At-Home Toolholder Assembly Program

Lockdown was tough for everyone, but we recognised that were were lucky at Integra due to the continuity of our work. For those in the local community who weren’t so lucky and may have lost their income and/or sense of purpose, we found a way to help them through these difficult times: an at-home program for assembling toolholder kits.

The program idea came from our Director of Innovation, Russell Hughes, who adapted it from a traditional German cottage industry model used by the cuckoo clock trade. 

In the Black Forest region of Germany, the villagers would get snowed in during the winter time so, to combat this issue, families focused on specific parts of cuckoo clock production, such as woodcarving, so they could generate an income during their isolation across the colder months.

The Integra at-home program worked in a similar way to the cuckoo clock contemporaries in Germany. We created kits at our facility in Melbourne’s North and then sent these kits out to members of the community – families, students without work, single people, anyone who put up their hand for it – who then assembled these kits into toolholders from their lounge rooms, garages or kitchen tables. 

Georgia Hughes and Nick Hardy, part of the team at Integra Systems, were in charge of running this at-home program, packing their cars to the brim daily to deliver kits directly to the doors of workers as quickly in the morning as possible. Each kit came as a set of components – screws, grub screws, final bags, final boxes, tools and parts ready to be assembled – equating to 200 toolholders per kit. Workers were paid per toolholder so, the more kits they got through, the more money they made. 
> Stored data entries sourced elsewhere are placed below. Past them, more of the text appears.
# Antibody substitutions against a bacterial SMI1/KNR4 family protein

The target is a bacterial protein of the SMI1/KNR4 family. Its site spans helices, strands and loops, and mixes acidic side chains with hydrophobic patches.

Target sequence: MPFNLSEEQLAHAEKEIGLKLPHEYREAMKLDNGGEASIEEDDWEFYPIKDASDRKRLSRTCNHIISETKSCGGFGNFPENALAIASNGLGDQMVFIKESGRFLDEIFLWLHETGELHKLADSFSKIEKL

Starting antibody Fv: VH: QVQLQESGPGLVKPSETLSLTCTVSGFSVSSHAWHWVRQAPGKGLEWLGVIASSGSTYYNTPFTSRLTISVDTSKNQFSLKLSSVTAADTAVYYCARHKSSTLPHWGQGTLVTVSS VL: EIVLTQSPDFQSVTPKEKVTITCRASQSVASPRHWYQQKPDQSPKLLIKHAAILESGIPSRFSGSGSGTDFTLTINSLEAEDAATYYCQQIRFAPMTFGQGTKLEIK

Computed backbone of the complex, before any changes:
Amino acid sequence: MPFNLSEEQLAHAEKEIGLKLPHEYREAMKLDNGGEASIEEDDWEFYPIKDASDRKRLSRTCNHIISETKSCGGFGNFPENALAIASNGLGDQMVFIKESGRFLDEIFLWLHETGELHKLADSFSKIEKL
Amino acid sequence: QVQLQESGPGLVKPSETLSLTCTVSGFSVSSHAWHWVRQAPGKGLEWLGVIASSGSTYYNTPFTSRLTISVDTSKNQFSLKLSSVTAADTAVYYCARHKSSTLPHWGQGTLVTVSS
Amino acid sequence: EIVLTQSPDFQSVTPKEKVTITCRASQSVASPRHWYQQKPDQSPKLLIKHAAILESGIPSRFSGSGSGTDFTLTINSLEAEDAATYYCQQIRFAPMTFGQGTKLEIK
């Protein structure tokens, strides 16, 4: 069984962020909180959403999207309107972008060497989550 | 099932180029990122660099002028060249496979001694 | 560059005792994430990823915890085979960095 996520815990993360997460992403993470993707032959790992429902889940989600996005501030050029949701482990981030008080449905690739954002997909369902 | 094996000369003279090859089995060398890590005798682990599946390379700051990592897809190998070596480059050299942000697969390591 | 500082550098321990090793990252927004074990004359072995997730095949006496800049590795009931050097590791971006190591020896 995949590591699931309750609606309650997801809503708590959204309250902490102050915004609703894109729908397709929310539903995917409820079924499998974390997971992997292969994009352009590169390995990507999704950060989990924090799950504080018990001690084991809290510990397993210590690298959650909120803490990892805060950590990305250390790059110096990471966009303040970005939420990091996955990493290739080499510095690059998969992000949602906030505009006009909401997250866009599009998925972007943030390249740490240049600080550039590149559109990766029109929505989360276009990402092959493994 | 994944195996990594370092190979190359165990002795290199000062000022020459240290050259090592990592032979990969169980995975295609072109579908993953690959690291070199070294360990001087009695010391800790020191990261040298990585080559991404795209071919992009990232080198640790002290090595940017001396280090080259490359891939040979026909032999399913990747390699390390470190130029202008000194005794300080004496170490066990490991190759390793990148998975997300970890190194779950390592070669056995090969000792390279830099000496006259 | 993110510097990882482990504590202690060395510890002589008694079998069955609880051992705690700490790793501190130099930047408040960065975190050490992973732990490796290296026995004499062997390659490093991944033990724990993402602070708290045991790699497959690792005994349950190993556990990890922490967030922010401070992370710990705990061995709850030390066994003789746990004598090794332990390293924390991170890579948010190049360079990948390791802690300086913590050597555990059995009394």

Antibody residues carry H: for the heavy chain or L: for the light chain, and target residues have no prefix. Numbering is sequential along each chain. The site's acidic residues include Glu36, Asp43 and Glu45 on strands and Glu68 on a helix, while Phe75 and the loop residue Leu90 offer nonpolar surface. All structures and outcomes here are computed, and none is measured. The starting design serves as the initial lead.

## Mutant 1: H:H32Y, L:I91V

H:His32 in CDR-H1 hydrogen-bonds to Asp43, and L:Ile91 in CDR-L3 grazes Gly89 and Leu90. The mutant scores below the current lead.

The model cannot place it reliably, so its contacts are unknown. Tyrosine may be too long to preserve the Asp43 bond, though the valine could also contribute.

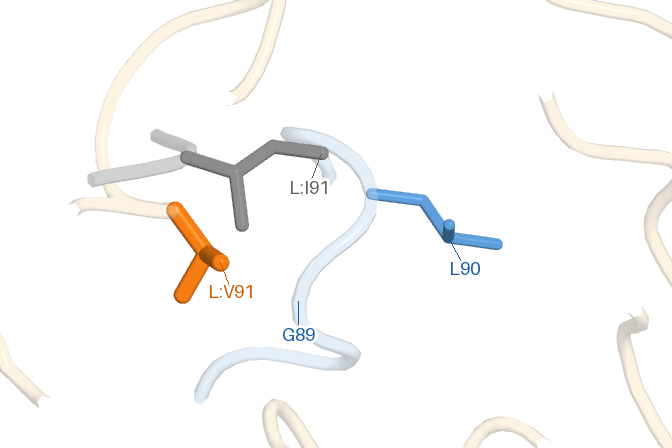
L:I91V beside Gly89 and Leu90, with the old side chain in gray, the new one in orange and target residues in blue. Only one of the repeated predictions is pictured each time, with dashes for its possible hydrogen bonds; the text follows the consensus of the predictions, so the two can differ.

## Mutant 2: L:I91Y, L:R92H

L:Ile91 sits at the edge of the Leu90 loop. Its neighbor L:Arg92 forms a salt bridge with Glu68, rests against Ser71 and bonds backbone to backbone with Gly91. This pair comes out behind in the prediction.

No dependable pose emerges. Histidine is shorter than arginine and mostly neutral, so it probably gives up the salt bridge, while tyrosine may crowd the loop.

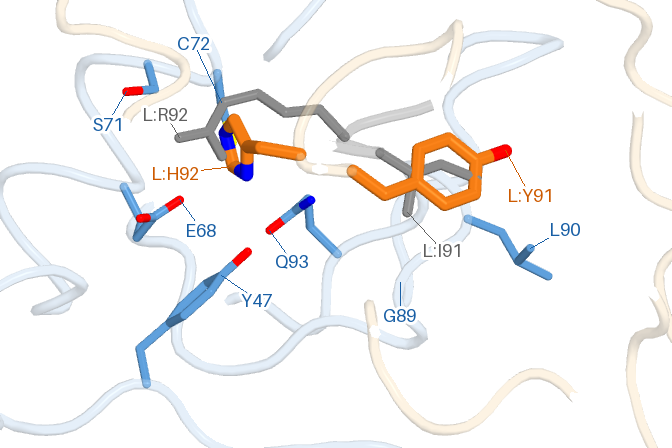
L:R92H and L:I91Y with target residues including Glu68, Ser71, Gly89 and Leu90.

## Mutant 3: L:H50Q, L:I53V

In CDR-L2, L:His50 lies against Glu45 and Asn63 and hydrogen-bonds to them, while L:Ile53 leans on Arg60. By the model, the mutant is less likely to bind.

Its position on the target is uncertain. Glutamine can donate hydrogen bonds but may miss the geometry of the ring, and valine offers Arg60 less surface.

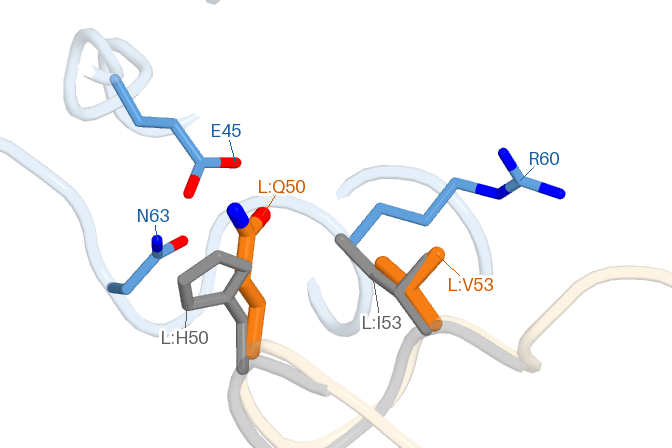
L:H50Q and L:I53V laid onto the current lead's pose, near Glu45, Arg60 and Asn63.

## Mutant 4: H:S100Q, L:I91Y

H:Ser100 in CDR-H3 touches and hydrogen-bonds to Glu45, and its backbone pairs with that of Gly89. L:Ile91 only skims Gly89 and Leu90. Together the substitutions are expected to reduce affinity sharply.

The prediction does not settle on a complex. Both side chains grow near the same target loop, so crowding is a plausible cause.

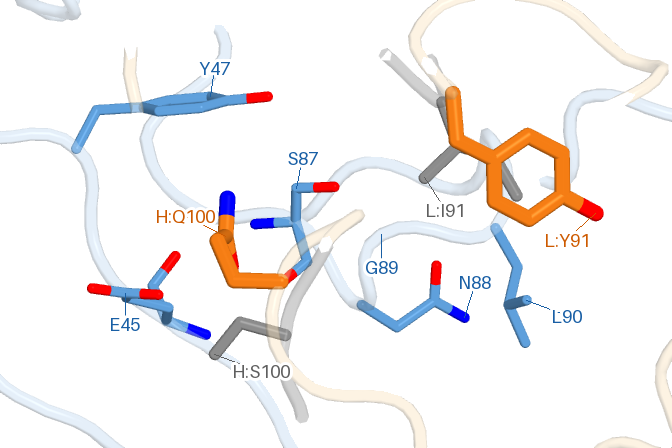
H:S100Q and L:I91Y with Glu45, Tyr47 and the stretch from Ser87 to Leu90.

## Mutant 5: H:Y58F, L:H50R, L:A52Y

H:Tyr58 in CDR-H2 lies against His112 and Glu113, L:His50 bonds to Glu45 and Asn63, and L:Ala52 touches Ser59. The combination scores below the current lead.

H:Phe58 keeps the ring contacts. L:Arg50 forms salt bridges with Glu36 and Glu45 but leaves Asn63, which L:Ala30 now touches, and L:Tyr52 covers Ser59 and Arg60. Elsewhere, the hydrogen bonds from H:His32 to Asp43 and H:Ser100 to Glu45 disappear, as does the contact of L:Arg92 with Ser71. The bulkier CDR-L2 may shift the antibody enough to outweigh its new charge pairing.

The completed toolholders then went out to Integra’s client where they were distributed to major retail centres for tool merchandising displays.
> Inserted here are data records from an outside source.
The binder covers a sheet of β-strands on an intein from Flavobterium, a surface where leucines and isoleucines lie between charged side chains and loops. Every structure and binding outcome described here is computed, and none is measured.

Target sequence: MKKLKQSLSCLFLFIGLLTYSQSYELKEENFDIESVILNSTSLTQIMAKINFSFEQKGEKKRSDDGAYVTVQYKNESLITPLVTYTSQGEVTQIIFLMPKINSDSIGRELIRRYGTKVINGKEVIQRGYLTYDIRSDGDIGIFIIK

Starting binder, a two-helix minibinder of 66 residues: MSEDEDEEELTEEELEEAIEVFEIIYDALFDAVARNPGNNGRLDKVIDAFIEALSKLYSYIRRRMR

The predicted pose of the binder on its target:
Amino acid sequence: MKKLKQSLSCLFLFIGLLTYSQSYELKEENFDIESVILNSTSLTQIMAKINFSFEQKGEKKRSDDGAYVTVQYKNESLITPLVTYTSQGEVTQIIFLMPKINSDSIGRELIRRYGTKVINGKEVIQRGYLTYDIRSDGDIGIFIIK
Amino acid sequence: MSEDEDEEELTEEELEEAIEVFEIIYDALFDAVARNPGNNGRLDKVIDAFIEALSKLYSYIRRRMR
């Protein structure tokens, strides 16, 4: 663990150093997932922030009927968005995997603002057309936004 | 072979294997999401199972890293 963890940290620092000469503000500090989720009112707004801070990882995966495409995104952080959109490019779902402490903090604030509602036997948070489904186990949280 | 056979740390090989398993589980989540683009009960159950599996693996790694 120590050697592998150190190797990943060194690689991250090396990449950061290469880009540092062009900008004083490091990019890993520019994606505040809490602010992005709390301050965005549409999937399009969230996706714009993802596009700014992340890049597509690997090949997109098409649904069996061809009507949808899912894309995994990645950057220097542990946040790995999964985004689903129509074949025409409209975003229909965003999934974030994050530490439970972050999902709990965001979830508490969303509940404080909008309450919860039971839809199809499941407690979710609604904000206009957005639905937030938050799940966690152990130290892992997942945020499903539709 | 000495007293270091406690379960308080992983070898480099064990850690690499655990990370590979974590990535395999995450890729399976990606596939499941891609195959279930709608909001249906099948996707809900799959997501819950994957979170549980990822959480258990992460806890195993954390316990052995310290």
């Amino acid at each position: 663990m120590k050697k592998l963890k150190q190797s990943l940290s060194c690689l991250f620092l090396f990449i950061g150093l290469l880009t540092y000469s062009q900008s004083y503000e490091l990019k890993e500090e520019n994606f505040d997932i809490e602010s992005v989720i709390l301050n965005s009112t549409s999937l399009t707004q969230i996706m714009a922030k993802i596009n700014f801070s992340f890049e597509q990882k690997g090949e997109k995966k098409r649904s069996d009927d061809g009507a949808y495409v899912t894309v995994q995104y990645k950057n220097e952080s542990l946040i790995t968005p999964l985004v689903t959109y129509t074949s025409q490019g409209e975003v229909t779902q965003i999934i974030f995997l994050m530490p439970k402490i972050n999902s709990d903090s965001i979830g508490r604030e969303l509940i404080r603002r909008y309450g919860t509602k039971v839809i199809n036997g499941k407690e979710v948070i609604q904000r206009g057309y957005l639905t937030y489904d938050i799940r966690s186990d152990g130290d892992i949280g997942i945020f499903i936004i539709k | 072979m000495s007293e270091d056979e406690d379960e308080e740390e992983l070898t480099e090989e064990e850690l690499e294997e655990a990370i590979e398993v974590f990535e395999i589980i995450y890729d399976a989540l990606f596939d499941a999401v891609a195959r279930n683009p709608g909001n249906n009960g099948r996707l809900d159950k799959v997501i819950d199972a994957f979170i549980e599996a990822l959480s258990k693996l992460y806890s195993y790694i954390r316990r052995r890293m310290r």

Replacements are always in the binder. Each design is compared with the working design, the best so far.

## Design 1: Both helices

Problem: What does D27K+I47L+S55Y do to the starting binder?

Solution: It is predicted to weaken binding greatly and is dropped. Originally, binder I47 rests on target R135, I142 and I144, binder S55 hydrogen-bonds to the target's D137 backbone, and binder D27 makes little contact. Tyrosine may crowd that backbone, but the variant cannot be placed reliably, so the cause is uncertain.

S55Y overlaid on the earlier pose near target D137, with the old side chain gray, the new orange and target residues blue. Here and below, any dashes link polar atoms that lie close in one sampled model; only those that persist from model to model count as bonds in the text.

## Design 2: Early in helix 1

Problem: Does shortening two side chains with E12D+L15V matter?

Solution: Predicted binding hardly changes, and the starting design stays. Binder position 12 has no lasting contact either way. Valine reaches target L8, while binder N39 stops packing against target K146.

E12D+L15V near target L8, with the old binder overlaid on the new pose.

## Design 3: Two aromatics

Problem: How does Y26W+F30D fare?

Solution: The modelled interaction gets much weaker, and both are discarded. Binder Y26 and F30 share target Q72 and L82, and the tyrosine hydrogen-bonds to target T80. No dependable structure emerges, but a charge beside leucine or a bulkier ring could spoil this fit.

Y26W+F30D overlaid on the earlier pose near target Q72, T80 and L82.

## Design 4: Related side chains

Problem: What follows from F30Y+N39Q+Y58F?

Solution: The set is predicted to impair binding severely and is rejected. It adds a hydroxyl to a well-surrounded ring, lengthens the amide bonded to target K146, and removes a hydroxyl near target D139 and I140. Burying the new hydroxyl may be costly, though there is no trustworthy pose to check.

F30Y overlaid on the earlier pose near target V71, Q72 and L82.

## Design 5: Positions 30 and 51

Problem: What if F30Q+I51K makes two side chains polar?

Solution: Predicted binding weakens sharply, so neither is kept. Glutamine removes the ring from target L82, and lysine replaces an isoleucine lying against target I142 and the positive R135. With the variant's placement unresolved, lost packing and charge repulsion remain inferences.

“Providing kits to homeworkers in exchange for earning money was not a new initiative at Integra Systems,” explains Paul Hughes. “The programs have had varying levels of success in the past but, with COVID and more people than ever working from home, or stood down from work, this initiative worked extremely well.”

“The idea was to provide workers with a continuous supply of toolholder kits and incentivise the workers to make the toolholders by paying them for their hard work,” Paul continues. “To run effectively, the program involved simple processes that required few specialty tools. When the toolholders were picked up and kits dropped off regularly, we found that the home workers felt highly valued; that they were doing something productive and contributing to the supply chain.”

The Integra at-home toolholder kit program ran from August to December 2021, with a total of 18 families assembling toolholders on a regular basis. Workers clocked up over 750 hours’ worth of work and assembled 25,000 toolholders over the four-month period!

Paul Hughes explains, “We had a family of workers – the Cleeve family. They decided not to keep the cash themselves but, instead, were a great example of paying it forward at a time when people were doing it tough. They used the money they earnt to purchase coffee cards for the frontline workers at the Austin Hospital.” 

“People joined this program for so many reasons, whether it was to take some pressure off themselves or to help others. Either way, it was a win-win situation for everyone involved, including us here at Integra Systems.”